Tan 90°: Definition, Value & Real-World Applications

Imagine a rocket taking off from the ground vertically. The angle between the rocket and the ground approaches 90° as it rises. In trigonometry and scientific applications, it is essential to understand the tangent function at this angle.

In this article, we’ll explore:

• What is Tan 90°?
• What is the value of Tan 90°?
• Where is Tan 90° applied in real life?

Tangent

Tangent, written as tan, is a fundamental trigonometric function that represents the ratio of the opposite side to the adjacent side in a right-angled triangle.

Tan θ = sin θ / cos θ = Opposite / Adjacent

What is Tan 90°?

The value of the tangent trigonometric function for an angle of 90° between the opposite side and the adjacent side is known as Tangent 90 degree. The formal notation for the tangent of a ninety-degree angle is tan 90°.

Value of Tan 90°

The value of tan 90° is undefined. This is because, in a right-angled triangle, when the angle reaches 90°, the adjacent side becomes zero. Since division by zero is not defined, tan 90° is considered undefined.

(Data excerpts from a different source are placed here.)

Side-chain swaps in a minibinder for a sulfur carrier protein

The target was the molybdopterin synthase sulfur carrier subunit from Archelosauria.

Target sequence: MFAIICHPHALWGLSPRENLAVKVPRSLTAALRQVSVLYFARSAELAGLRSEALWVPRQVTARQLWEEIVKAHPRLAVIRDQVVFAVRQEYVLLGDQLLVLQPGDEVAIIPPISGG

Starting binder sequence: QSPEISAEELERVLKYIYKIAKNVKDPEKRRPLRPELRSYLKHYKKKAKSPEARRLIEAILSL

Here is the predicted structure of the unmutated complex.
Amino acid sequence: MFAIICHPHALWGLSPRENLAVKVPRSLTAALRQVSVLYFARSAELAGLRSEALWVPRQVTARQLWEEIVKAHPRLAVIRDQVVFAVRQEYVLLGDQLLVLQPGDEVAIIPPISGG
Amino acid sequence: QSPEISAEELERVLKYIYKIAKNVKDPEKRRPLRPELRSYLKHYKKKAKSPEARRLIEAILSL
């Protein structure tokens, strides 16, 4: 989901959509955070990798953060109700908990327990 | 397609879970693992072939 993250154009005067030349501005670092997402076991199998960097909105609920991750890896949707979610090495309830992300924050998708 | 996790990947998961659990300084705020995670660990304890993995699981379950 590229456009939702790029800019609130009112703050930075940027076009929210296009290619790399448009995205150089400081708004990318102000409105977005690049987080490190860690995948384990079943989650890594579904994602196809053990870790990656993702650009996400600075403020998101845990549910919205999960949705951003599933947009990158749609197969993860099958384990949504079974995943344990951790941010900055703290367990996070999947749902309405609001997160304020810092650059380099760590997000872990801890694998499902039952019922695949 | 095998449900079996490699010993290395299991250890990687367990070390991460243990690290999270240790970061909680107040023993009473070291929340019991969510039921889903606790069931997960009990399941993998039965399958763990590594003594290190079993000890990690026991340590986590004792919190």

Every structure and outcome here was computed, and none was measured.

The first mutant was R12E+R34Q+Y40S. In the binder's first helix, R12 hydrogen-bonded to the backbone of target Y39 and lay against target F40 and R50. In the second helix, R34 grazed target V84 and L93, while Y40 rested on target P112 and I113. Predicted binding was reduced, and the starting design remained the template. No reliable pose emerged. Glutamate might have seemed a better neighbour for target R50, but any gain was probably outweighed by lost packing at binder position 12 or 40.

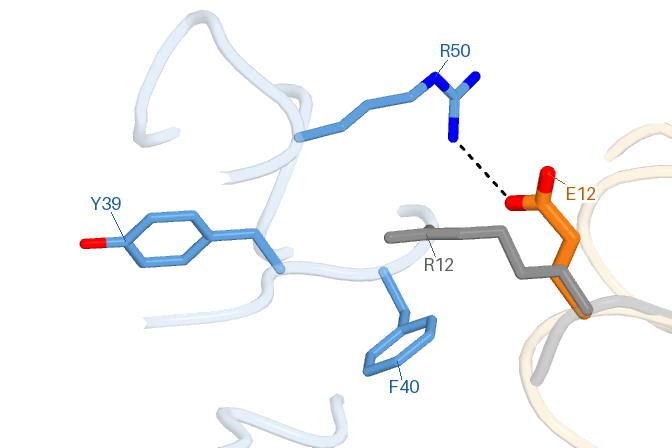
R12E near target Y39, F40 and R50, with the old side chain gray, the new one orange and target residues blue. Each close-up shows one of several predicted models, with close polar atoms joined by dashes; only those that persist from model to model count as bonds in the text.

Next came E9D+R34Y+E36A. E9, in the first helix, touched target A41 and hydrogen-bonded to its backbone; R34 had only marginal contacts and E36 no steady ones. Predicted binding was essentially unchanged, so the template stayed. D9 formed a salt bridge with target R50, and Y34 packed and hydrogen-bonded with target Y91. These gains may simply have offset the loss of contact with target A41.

Tan 90° = Opposite / 0 = Undefined

Value of Tan 90° in Radians

θ in radians = (π / 180°) × θ in degrees

90° × (π / 180°) = π / 2

Therefore, Tan 90° = Tan(π / 2) = Undefined

Value of Tan 90° using a Unit Circle

On a unit circle, the hypotenuse is always 1. We know that:

Cos θ = Adjacent / Hypotenuse

As θ approaches 90°, sin θ becomes 1 and cos θ becomes 0.

Tan 90° = Sin θ / Cos θ = 1 / 0 = Undefined

Value of Tan 90° using Trigonometric Identities

• Tan 90° = sin 90° / cos 90°
• Tan 90° = sin 90° / √(1 − sin²90°)
• Tan 90° = √(1 − cos²90°) / cos 90°
• Tan 90° = 1 / √(cosec²90° − 1)
• Tan 90° = √(sec²90° − 1)
• Tan 90° = 1 / cot 90°

Examples to Make It Easy

Example 1:

Find the value of tan 90° + cot 90°

Solution: tan 90° + cot 90° = Undefined + 0 = Undefined

Example 2:

Solve tan²90° − sec²90°

Solution: Since both tan 90° and sec 90° are undefined, the expression remains undefined.

Example 3:

A vertical flagpole casts no shadow at noon. What is the angle of elevation of the sun, and how does it relate to tan 90°?

Solution: At noon, the sun is directly overhead, making the angle of elevation 90°. The tangent function at this angle is undefined because the shadow (adjacent side) is zero.

Practice Questions

1. Using the identity 1 + tan²θ = sec²θ, explain why tan 90° is undefined.
2. Find tan 90° × cot 90°.
3. A rocket launches vertically. What is the angle between the rocket's path and the ground?

Real-Life Applications of Tan 90°

• Rocket Launches: When a rocket takes off vertically, its path makes a 90° angle with the ground.
• Architecture: Verticality in buildings relies on perpendicular angles (90°) for stability.
• Sun Elevation: At solar noon, the sun is directly overhead, forming a 90° angle with the ground.
• Surveying: Theodolites measure vertical angles, including 90°, for height and distance calculations.
• Physics of Free Fall: A free-falling object moves straight down at a 90° angle relative to the ground.

Tan 90° is a unique trigonometric function that remains undefined because it involves division by zero. While it doesn’t have a finite value, its concept is fundamental in physics, engineering, and everyday scenarios. Understanding tan 90° helps solve practical problems in motion analysis, surveying, and architecture.